_Work to complete_
Start with the first line of the records below. Output each line exactly, ending with the one that contains "The starting design is".

Data to process section start

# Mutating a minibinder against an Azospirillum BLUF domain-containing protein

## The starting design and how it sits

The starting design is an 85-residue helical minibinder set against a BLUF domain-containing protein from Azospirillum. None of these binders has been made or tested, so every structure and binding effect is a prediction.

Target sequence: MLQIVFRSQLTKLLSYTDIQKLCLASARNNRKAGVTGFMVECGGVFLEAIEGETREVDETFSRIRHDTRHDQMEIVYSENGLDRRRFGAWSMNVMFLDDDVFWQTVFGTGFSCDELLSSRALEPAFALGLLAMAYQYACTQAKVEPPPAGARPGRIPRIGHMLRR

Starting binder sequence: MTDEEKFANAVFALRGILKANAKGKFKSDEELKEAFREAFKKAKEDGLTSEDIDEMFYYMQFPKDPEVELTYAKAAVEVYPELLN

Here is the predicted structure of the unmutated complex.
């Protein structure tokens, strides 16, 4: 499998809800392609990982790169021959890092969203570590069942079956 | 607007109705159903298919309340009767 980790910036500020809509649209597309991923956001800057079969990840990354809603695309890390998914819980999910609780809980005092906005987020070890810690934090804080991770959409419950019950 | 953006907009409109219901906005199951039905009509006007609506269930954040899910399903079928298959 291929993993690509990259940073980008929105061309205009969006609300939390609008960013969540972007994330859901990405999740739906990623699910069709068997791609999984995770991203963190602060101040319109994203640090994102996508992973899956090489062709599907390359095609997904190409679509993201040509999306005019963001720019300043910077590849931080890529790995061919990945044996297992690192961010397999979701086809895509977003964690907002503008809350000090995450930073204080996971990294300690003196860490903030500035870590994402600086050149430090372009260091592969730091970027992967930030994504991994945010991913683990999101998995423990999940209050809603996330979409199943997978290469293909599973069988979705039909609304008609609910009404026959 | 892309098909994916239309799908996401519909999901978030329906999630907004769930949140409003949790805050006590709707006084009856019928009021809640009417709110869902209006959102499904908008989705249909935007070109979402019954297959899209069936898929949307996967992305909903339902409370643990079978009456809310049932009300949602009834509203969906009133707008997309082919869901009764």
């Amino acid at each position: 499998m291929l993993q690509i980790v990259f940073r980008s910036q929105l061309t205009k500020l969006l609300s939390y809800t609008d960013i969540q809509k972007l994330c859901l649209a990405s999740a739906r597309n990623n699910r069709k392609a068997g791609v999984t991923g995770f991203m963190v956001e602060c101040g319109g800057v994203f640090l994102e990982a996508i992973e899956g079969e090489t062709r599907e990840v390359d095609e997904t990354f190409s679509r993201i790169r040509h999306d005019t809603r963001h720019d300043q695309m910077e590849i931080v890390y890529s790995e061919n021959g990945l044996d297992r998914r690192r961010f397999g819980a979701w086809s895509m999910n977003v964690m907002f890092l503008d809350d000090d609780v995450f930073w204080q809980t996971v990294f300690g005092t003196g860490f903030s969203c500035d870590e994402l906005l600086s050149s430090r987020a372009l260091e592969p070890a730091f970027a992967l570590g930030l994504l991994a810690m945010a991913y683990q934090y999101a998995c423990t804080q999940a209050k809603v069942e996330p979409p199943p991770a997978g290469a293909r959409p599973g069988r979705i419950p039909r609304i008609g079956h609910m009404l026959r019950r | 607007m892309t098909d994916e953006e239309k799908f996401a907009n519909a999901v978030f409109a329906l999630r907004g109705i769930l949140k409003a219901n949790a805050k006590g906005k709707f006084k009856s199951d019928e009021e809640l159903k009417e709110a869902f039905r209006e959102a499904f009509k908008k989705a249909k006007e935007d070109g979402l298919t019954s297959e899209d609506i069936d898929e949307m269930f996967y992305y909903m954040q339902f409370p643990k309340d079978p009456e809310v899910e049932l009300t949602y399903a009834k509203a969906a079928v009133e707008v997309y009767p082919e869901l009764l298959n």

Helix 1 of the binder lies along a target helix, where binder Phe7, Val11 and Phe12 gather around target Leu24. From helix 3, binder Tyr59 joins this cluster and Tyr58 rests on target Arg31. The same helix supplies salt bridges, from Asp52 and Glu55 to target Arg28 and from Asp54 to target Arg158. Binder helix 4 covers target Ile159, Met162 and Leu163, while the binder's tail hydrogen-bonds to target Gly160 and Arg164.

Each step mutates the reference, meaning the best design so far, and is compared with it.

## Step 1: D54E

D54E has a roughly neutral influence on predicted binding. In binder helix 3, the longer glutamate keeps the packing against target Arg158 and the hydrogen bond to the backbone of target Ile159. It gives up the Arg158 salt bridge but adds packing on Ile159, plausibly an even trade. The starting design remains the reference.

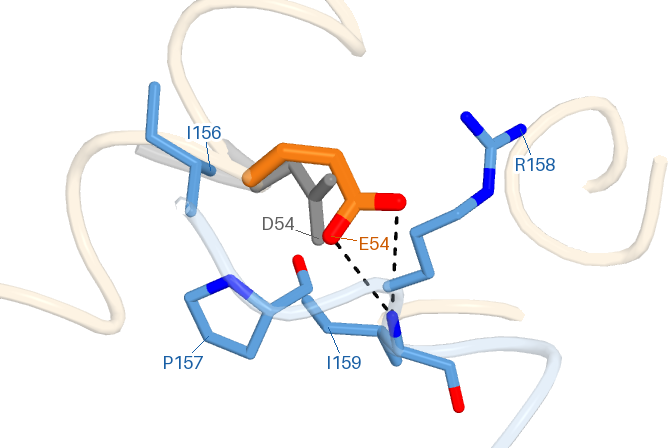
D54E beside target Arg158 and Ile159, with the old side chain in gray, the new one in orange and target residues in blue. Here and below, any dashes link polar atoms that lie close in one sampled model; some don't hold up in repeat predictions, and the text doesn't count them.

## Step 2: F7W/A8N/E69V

Data to process section end

_Response area_
# Mutating a minibinder against an Azospirillum BLUF domain-containing protein

## The starting design and how it sits

The starting design is an 85-residue helical minibinder set against a BLUF domain-containing protein from Azospirillum. None of these binders has been made or tested, so every structure and binding effect is a prediction.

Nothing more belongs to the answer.